My heart goes out to you. I can't imagine how difficult it is for you to not be by your Mom's side while she's in the ER. Around here they make exceptions for patients with dementia like they do for dependent children. I don't know what I'd do if they tried to separate us if I had to take Mom to the ER. Prayers for you and your Mom.
This wasn’t true for my DH aunt or for my uncle. They are each able to communicate and each on hospice for dementia. I only point it out as I would hate for some one to read that and think their LO wouldn’t qualify because they are still verbal.
Although I agree that most of their sentences are short snd at the time of interview they may have been very short.
“Hospice is a difficult decision because it means we accept that life is coming to and end, but life is going to come to an end whether we consciously acknowledge it or not.”

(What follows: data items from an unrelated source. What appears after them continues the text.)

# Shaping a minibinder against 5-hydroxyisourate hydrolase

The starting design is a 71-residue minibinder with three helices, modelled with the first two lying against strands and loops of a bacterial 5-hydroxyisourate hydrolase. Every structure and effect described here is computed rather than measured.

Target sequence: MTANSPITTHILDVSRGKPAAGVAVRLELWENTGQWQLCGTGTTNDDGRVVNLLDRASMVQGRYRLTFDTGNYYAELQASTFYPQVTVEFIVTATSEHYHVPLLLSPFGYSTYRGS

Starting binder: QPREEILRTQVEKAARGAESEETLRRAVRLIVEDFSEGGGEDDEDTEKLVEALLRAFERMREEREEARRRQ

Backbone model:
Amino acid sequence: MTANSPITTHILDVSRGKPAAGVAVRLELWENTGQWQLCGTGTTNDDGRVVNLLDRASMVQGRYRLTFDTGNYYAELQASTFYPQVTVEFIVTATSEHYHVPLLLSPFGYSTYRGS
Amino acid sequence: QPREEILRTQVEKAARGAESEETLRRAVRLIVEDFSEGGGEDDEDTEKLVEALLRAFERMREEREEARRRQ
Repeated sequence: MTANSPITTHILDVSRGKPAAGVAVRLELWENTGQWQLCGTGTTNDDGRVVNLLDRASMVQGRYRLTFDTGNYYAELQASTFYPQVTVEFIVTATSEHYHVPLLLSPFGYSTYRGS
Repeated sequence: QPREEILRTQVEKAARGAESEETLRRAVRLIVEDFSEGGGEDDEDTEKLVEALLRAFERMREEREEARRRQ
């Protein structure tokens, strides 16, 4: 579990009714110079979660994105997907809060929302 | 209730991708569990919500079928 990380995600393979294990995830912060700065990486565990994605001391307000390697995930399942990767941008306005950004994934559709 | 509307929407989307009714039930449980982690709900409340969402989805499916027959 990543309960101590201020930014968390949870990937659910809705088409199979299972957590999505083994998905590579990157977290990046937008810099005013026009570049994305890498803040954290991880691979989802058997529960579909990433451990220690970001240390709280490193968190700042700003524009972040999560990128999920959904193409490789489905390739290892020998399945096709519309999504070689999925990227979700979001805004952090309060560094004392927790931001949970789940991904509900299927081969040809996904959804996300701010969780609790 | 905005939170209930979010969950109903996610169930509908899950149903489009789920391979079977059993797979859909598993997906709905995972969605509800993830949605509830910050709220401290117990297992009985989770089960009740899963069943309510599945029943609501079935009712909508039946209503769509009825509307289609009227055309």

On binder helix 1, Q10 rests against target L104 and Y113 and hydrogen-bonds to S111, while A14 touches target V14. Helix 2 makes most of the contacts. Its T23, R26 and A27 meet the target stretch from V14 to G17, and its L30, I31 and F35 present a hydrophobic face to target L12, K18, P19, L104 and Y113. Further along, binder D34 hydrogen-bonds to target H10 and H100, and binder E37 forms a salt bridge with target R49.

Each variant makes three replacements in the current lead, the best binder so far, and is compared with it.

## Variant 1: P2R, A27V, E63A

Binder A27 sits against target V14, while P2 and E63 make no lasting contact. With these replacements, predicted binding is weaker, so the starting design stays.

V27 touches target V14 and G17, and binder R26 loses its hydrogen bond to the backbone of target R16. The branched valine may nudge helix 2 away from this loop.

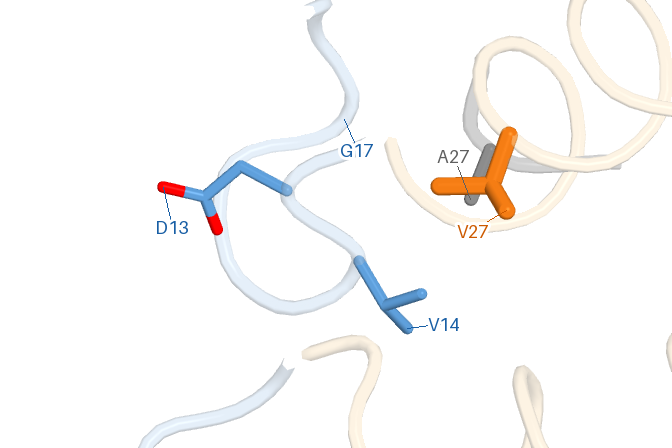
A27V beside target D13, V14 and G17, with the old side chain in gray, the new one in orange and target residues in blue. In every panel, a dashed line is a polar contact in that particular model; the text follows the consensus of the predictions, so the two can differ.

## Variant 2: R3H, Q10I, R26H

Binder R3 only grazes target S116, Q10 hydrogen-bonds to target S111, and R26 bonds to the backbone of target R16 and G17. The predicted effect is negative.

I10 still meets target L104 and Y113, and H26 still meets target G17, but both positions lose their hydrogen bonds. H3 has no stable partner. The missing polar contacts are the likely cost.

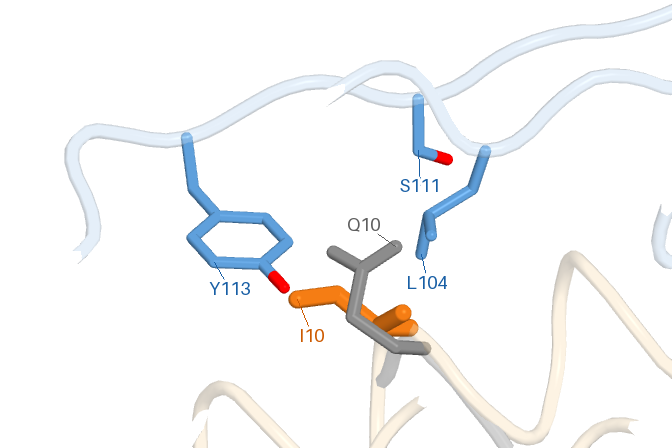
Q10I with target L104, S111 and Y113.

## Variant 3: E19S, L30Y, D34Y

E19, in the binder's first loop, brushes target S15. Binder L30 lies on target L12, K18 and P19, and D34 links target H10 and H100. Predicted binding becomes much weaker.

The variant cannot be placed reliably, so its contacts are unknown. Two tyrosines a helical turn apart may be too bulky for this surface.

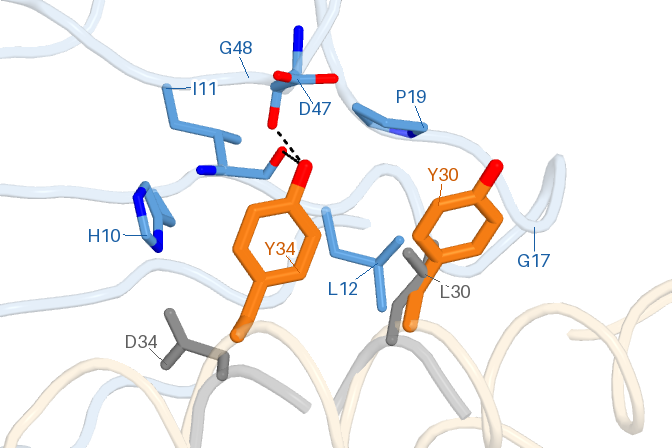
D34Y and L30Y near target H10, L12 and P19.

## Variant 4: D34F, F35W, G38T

This is so true. I was surprised at how sad I felt when my DH aunt went on hospice and knowing what I do about hospice being a blessing. It took a minute.
I would choose hospice for my mom at this point.
To much trauma and pain for her.
May God guide you through this and bless you with strength and wisdom.
Because of hospice, I do not need to take her out to Dr appointments, the nurse checks her every week. I have a team of caring people who check on ME and how I am doing in addition to Mom. She has a "comfort care kit" at the facility with any drugs she might need for pain and will not go to the hospital. They will let me know when she is nearing the end of her life, be with her and me if I can be there, make the final call, notify the mortuary etc. And provide counseling for me and my siblings who live far away for a year. All of this is paid for directly from Medicare, you will never see a bill ( and it is not cheap). You are not signing her death certificate, you are bringing life boats along side of you to support you through what is inevitable, death and the loss of your Mom. Please do not wait, my heart hurts for you, I share your pain.